- Education: University of Leeds (BSc) London School of Hygiene and Tropical Medicine (MSc, PhD)
- Scientific career
- Workplaces: London School of Hygiene and Tropical Medicine, American Biophysics Corporation Vestergaard Frandsen, Bill & Melinda Gates Foundation

= Helen Jamet =

Medical entomologist

Helen Jamet FRES is a medical entomologist from the UK, she is deputy director for Vector Control of Malaria at the Bill & Melinda Gates Foundation.

== Education and career ==
Jamet did a BSc in Applied Biology at the University of Leeds graduating in 1994 and then a Master of Science in Medical Parasitology in 1996 and a PhD in Infectious Diseases at the London School of Hygiene and Tropical Medicine where she graduated in 2002. She stayed and worked as a research fellow for two years at the LSHTM and then worked as a consultant medical entomologist for the American Biophysics Corporation, testing mosquito traps in the field in Tanzania.

Jamet worked for Vestergaard Frandsen from 2007 to 2018 where she was Project Manager, Head of Entomology and finally global head of Research & Market Access.

== Research ==
At Vestergaard Jamet helped to develop the first next-generation long lasting insecticide treated bed nets which have two compounds, an insecticide and a synergist Piperonyl butoxide to enhance the action of the insecticide on the mosquito, blocking the enzymes in the mosquito that break down the insecticide.

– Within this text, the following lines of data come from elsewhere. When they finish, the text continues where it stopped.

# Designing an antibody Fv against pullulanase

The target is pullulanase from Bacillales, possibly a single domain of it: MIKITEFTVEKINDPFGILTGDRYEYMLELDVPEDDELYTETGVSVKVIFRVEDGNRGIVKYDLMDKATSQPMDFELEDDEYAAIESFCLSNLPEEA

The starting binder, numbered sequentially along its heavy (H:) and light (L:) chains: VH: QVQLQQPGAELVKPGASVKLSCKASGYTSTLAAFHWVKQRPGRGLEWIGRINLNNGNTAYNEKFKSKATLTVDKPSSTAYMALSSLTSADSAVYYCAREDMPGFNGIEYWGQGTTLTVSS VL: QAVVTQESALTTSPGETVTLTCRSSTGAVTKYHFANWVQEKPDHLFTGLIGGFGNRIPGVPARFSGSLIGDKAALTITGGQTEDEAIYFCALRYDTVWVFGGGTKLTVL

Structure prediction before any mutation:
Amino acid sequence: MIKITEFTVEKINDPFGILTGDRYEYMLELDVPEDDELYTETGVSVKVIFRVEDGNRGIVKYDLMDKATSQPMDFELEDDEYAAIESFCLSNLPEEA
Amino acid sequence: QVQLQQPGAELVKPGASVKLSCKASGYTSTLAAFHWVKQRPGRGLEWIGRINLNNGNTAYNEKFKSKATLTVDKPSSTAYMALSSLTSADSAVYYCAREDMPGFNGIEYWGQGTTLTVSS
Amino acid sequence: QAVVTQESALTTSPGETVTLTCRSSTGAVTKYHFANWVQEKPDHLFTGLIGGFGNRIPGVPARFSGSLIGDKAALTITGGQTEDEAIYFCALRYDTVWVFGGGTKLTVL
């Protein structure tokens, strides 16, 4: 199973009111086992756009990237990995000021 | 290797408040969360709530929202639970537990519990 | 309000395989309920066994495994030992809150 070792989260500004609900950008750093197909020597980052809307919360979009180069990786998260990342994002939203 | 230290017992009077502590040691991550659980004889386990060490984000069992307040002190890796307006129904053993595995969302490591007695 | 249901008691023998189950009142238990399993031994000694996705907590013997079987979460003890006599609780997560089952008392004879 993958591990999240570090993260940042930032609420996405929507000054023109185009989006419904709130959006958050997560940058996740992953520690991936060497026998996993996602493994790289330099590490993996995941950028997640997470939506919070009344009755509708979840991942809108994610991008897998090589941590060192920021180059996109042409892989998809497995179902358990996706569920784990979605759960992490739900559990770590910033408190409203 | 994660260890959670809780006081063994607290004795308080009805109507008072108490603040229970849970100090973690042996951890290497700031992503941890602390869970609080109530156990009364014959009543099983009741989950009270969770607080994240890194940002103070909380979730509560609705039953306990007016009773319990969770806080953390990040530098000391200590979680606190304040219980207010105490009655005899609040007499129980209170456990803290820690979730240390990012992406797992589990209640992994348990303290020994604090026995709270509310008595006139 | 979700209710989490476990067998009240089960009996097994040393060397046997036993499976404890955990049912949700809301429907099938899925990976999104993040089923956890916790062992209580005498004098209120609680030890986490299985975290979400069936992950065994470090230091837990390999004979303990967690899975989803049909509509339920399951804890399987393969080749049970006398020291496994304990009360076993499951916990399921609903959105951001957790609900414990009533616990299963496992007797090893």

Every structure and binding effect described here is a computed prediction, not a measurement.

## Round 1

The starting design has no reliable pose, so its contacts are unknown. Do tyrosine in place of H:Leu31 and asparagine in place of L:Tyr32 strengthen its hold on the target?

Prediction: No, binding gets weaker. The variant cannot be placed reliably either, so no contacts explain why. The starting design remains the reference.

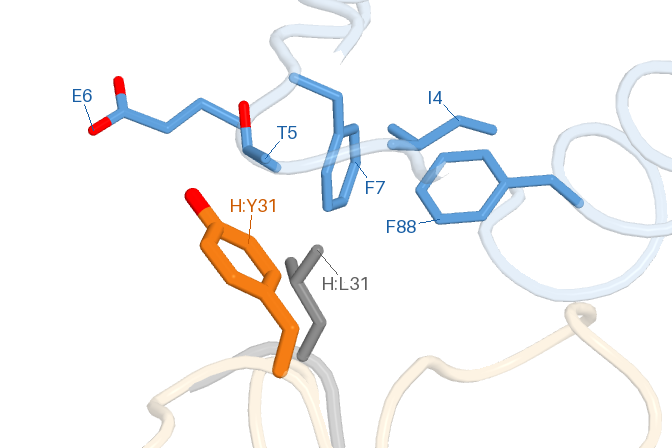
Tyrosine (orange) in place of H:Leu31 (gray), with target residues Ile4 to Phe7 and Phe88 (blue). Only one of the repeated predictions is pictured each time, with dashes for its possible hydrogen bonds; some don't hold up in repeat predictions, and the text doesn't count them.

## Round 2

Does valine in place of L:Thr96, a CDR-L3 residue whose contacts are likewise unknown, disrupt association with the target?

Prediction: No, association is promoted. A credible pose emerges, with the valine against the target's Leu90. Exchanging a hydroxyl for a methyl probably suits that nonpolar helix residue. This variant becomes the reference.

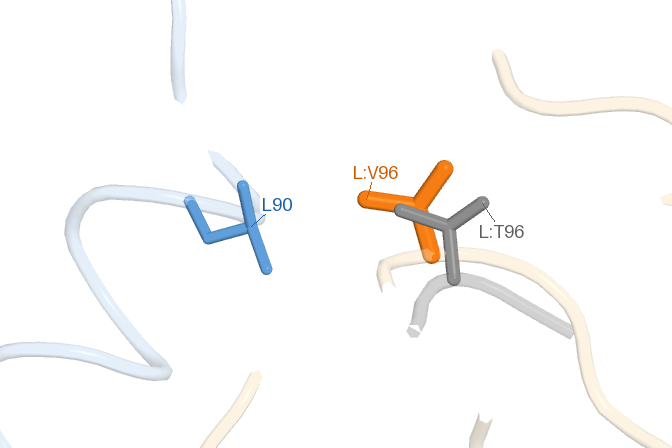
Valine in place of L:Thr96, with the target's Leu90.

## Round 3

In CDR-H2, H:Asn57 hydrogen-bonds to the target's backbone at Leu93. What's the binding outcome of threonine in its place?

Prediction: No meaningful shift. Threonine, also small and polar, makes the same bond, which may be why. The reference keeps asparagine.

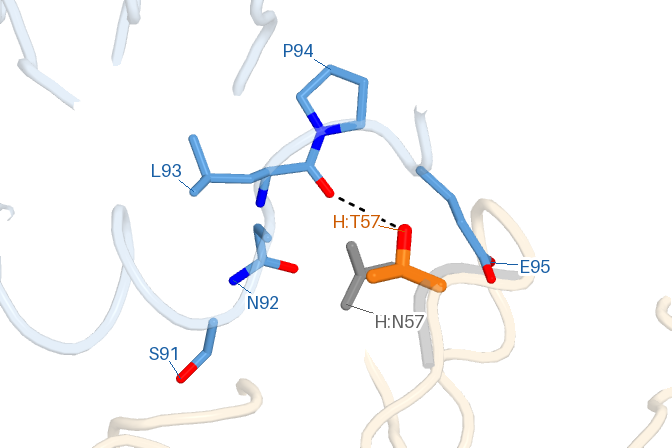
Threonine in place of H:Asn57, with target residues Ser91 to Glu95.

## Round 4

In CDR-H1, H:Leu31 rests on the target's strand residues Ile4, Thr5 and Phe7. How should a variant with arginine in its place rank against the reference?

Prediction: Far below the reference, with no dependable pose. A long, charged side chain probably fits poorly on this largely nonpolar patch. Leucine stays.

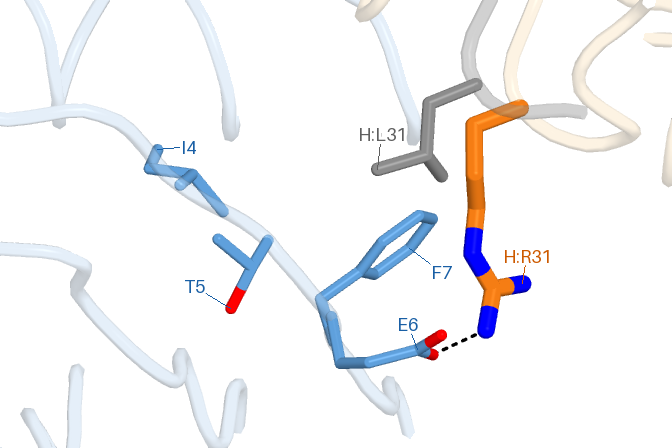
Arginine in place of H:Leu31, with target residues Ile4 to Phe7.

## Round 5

Her work has also involved compiling data on the effectiveness of insectides against malaria vectors, to see which control methods are needed and map where resistance might be developing; she is also involved in looking for new pesticide compounds that can kill mosquitoes through novel biological mechanisms

== Honours and awards ==
Jamet is a Fellow of the Royal Entomological Society and of the Royal Society of Tropical Medicine and Hygiene.